Stored dataset items:

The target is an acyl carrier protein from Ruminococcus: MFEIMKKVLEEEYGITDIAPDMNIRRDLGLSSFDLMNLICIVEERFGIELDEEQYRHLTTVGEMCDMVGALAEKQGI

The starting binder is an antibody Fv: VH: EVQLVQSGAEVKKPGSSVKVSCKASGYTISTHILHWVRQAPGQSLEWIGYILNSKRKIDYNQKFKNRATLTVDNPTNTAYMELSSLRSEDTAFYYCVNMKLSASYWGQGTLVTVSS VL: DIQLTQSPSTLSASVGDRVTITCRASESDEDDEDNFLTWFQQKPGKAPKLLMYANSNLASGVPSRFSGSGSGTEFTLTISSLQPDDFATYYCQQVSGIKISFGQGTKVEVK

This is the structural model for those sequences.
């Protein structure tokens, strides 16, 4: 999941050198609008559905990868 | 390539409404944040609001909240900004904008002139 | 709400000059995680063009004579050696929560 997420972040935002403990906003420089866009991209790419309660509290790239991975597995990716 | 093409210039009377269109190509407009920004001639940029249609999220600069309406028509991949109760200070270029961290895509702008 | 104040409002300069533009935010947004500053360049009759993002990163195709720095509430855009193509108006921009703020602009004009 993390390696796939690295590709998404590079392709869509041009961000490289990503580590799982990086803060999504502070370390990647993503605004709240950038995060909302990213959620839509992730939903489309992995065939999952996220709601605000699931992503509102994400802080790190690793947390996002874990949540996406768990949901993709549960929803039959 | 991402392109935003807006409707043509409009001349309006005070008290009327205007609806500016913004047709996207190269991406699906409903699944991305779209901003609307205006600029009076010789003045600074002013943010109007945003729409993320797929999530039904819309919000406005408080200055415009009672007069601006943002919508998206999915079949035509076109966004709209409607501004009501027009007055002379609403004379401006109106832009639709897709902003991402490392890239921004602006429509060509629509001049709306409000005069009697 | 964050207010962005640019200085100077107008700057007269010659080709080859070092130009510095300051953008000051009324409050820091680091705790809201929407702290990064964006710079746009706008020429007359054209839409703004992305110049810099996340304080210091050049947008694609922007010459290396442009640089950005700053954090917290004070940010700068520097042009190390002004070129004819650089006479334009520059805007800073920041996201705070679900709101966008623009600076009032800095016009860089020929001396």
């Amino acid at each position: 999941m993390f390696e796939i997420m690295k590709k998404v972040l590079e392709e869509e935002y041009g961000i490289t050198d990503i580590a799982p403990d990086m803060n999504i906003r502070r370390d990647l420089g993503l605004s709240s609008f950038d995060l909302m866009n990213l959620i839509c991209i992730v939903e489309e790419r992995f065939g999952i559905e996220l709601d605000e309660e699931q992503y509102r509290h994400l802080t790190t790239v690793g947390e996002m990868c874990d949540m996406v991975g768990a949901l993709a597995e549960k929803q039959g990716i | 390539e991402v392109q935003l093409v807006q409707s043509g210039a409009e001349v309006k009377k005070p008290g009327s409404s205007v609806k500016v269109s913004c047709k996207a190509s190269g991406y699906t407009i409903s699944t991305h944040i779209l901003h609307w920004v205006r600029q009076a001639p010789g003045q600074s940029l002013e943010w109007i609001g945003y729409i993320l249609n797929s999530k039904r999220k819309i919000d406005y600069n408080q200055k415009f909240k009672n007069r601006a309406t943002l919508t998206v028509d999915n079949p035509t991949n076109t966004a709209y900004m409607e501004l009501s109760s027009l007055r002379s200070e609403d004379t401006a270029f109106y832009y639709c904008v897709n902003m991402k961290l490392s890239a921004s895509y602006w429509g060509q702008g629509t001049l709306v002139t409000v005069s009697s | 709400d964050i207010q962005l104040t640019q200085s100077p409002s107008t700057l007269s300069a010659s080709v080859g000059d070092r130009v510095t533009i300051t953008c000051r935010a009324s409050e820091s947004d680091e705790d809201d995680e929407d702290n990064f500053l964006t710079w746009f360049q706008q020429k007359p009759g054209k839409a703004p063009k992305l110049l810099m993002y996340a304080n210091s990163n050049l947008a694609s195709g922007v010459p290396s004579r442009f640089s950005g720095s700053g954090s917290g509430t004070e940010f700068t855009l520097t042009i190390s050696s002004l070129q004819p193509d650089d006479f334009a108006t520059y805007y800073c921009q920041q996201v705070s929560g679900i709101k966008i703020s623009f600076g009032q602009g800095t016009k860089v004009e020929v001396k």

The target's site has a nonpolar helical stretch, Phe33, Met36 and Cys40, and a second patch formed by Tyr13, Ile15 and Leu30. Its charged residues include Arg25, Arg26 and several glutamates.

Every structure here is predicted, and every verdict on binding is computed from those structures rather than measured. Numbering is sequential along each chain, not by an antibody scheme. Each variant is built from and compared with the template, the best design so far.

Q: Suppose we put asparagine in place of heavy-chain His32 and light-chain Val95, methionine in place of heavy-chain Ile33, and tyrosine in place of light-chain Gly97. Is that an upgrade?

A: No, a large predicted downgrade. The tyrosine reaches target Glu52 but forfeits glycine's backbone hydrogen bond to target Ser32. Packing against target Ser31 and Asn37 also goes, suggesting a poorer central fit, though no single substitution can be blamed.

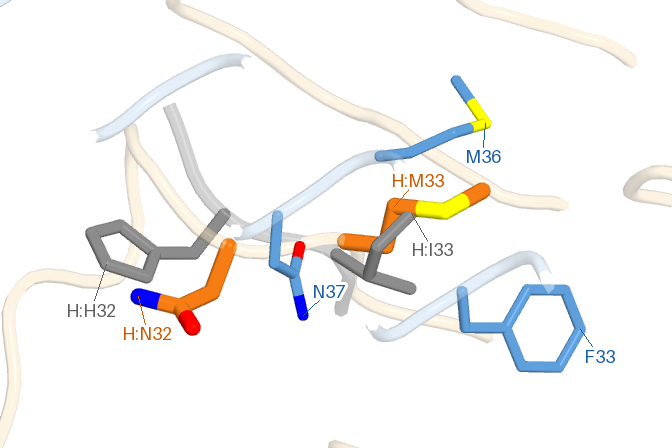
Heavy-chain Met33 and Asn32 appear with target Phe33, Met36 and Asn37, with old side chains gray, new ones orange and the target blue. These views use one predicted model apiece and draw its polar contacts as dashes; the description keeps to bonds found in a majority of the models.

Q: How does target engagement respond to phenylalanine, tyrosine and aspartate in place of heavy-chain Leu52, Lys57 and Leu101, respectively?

---

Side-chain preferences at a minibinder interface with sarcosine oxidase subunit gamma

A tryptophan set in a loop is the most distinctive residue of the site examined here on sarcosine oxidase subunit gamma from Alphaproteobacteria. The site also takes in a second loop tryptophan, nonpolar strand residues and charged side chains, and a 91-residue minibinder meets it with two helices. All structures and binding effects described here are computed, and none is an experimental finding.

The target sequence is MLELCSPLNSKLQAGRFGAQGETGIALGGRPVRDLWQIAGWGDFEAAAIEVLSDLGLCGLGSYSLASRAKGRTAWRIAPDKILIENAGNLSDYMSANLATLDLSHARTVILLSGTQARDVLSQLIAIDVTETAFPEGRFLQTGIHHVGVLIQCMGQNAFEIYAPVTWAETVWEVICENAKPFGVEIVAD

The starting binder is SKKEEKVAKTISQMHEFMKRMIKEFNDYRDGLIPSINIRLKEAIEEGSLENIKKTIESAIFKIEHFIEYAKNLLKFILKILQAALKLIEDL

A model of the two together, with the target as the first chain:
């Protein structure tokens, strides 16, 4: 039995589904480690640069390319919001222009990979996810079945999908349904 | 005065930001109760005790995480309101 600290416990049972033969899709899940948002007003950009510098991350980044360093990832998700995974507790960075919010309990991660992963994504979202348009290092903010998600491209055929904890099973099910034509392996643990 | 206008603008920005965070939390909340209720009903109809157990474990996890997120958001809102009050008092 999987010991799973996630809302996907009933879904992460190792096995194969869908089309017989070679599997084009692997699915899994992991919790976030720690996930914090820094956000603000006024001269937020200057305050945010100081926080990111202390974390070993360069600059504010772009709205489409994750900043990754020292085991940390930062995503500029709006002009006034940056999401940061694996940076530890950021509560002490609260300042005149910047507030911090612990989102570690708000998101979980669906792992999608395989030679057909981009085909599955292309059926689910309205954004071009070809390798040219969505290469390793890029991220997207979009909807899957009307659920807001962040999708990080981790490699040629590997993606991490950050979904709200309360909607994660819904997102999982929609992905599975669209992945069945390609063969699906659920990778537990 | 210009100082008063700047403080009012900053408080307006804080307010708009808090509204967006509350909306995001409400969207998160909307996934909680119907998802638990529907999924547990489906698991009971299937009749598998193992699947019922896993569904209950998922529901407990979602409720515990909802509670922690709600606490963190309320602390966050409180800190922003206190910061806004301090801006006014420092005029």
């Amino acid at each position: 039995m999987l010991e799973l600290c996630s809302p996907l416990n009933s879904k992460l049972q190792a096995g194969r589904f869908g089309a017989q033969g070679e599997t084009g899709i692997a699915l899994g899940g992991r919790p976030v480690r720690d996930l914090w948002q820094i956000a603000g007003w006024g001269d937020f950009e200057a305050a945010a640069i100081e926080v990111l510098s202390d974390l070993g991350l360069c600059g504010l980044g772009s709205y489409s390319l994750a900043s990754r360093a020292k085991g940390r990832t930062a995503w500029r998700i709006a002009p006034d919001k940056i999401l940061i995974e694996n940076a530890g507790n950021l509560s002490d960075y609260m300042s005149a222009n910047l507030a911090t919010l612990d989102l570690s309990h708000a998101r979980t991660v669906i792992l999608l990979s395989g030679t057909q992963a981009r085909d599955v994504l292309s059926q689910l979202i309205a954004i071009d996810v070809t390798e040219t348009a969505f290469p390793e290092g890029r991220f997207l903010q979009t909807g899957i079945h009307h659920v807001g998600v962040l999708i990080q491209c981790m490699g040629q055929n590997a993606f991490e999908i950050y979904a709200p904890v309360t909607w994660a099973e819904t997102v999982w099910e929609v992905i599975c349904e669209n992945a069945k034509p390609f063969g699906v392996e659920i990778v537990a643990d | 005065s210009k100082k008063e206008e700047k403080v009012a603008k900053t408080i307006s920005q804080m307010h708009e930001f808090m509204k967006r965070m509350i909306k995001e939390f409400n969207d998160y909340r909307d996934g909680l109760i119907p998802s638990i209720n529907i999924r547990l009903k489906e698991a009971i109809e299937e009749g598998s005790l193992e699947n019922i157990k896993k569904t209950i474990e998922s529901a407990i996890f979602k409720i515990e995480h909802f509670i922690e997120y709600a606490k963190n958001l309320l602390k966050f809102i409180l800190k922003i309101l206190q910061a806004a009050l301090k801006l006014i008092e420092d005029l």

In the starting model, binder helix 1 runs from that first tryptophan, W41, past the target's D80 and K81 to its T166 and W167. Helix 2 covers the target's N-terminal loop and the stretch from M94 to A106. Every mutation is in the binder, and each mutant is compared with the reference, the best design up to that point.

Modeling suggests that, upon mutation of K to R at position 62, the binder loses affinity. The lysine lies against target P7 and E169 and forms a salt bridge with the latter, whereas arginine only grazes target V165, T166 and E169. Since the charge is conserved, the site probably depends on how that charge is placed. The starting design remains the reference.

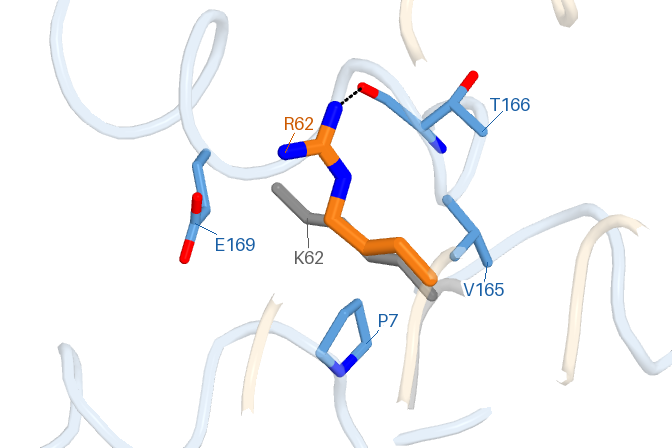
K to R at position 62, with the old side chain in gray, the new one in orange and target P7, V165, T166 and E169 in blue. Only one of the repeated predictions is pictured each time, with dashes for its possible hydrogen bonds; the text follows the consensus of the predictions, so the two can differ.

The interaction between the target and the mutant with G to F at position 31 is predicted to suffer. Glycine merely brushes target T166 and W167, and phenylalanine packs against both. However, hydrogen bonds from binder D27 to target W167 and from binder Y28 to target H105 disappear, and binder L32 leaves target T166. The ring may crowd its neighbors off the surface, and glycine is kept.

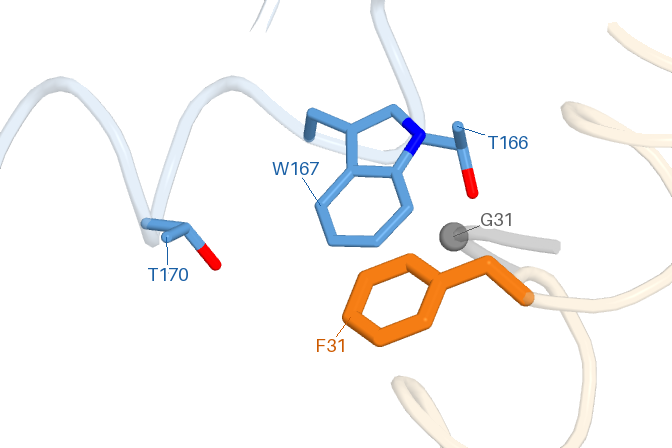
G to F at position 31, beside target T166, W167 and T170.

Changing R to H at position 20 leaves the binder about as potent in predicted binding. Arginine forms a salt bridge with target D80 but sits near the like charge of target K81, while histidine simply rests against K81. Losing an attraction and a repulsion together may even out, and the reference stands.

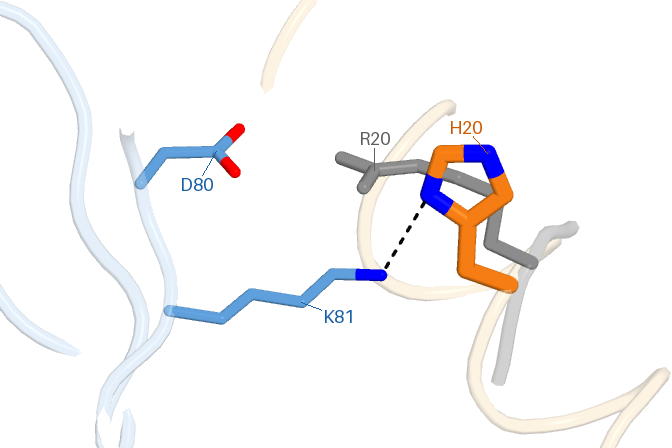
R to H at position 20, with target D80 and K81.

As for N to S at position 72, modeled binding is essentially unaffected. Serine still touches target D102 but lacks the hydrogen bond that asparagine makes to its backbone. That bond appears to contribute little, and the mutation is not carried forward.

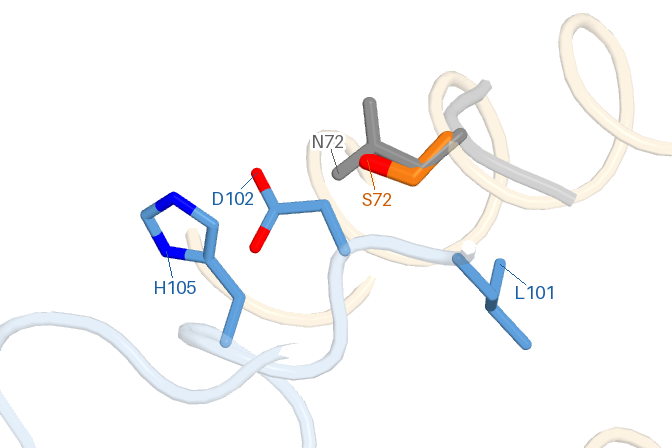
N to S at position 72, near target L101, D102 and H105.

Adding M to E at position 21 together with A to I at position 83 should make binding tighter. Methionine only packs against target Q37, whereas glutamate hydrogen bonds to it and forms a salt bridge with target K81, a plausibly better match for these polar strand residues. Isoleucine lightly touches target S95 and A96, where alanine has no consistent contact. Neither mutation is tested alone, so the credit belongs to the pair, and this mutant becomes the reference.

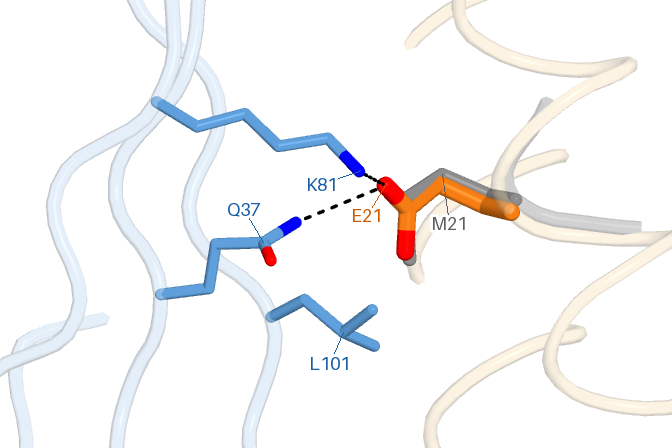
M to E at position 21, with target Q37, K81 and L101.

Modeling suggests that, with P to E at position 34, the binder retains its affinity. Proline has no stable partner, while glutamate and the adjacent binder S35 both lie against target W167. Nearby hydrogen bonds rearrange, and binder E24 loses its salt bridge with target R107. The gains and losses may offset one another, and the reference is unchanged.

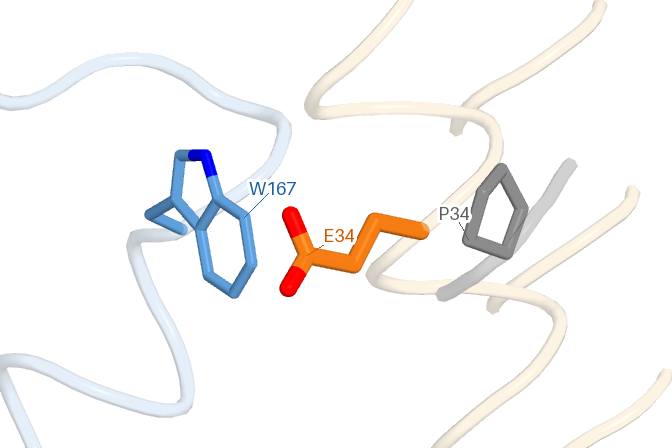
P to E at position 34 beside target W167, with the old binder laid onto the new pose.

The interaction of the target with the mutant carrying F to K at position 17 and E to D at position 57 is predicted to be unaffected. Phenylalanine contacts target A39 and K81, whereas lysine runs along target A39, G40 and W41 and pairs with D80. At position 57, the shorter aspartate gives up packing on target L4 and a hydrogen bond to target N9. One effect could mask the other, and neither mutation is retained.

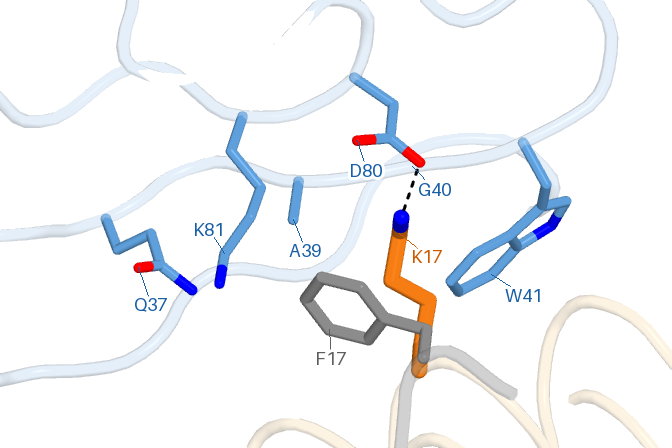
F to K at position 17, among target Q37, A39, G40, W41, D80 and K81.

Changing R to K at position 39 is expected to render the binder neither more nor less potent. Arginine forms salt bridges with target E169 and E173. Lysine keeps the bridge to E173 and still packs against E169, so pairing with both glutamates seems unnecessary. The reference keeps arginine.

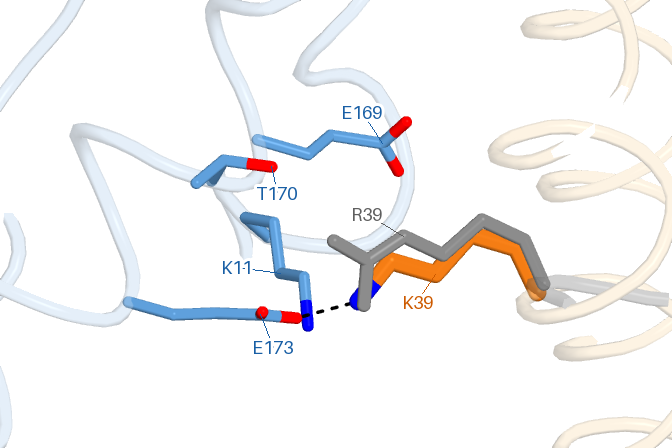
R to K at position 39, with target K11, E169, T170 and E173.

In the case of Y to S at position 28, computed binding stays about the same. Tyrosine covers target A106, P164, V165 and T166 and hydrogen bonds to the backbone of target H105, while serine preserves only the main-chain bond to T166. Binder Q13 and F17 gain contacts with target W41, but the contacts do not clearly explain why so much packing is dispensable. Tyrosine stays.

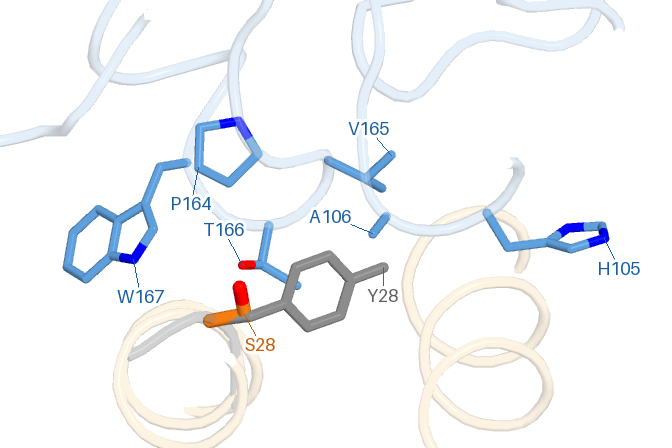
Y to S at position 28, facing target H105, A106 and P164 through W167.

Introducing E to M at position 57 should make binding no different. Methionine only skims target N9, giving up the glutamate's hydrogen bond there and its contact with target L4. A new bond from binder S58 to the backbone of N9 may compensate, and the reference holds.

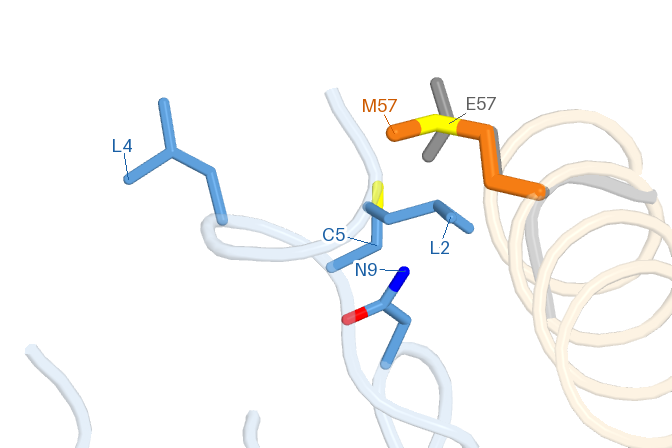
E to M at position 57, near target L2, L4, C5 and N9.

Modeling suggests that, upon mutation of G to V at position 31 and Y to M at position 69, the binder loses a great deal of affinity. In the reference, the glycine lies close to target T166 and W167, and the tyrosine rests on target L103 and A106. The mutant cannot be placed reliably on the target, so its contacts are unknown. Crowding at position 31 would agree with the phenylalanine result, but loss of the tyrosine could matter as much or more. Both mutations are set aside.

> **Brief**
In the lines above, find the word "those" and copy every line it occurs in.

> **Response**
This is the structural model for those sequences.
Every structure here is predicted, and every verdict on binding is computed from those structures rather than measured. Numbering is sequential along each chain, not by an antibody scheme. Each variant is built from and compared with the template, the best design so far.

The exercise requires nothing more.